Modeling and Optimizing of Microwave-Assisted Extraction of Antioxidants and Phenolics from Wormwood (Artemisia absinthium L.) Using Response Surface Methodology

Abstract

In this study, modelling and optimizing microwave-assisted extraction (MAE) of antioxidants and phenolics from wormwood (Artemisia absinthium L.) was performed by using response surface methodology with face-centered composite design as factors of temperature, extraction time, solvent concentration, and solid-to-solvent ratio. The MAE process factors were optimized so that cupric reducing antioxidant capacity (CUPRAC) and total phenolic content (TPC) of the wormwood extract are maximized. All of the models calculated for the two responses (CUPRAC and TPC) were found significant (p<0.0001) to show the relationship between the response and independent parameters.

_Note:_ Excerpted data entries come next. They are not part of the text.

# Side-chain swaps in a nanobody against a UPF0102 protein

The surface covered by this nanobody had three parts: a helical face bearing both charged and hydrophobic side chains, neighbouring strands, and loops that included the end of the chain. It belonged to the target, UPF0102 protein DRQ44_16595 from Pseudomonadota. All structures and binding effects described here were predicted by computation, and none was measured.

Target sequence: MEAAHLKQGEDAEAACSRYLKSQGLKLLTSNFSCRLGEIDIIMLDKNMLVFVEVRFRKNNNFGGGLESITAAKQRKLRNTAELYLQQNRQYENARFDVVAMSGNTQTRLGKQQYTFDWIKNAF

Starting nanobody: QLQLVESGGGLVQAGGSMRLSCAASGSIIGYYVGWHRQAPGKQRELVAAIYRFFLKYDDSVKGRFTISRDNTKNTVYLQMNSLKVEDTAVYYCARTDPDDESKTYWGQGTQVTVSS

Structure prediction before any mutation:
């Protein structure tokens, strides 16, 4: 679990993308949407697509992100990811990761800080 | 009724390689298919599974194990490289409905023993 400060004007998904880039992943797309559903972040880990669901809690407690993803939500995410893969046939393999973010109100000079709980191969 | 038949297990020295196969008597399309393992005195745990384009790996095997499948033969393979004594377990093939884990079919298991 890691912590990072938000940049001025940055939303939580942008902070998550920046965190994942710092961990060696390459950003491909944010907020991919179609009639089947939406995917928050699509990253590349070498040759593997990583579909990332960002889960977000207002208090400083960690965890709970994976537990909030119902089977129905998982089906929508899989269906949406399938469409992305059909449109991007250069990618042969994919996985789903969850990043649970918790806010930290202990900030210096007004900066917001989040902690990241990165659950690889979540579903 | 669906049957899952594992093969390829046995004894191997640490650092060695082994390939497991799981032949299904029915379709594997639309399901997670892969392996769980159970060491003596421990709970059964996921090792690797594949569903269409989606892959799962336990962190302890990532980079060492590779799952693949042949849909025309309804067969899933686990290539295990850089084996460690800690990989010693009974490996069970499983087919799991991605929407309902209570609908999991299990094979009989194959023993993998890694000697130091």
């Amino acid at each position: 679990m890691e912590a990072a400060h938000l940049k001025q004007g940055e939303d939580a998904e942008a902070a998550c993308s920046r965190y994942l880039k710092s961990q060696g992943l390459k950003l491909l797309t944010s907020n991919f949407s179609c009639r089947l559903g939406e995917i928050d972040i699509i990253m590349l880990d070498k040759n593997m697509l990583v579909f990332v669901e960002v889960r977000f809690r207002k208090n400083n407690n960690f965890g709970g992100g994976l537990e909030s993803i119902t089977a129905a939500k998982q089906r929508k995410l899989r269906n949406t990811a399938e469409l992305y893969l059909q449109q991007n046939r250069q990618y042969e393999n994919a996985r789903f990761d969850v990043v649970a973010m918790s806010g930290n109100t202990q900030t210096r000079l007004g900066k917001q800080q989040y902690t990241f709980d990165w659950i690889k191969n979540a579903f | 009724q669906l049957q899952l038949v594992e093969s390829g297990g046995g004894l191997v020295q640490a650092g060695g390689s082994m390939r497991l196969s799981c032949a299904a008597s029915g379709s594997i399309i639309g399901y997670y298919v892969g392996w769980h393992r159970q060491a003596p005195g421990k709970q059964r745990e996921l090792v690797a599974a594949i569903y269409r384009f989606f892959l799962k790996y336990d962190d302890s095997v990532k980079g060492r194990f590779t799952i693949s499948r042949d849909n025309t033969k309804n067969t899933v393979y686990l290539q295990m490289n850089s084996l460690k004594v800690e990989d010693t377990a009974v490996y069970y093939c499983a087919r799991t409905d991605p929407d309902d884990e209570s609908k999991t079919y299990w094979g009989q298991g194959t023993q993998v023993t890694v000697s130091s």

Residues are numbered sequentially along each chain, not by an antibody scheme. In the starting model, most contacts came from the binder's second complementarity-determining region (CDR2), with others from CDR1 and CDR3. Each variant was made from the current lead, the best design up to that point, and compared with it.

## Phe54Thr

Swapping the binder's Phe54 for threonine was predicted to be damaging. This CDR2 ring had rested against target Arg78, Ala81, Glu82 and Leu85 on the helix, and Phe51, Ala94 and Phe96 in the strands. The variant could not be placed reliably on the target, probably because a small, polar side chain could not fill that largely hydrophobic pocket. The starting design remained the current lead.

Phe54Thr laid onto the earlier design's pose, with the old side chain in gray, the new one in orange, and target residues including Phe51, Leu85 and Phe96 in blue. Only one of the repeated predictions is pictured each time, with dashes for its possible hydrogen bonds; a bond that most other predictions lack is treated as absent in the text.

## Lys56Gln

Extraction temperature was found as the most significant operational factor in MAE. Extraction time was found is the most insignificant parameter in MAE. The data obtained by the experimental model and the predicted by the model were found to be strongly accordance. It shows the suitability of the model and its success in optimization. The CUPRAC and TPC yields were obtained as 1.22 and 1.42 mmol TR/g-dried sample under the optimum operational conditions of MAE. According to the CUPRAC and TPC values, under the same operational conditions, MAE method was found to be approximately two times more efficient than classical heat extraction. As a result, the modeled methodology can be applied to the extraction of antioxidant and phenolics from the wormwood in the natural product industry.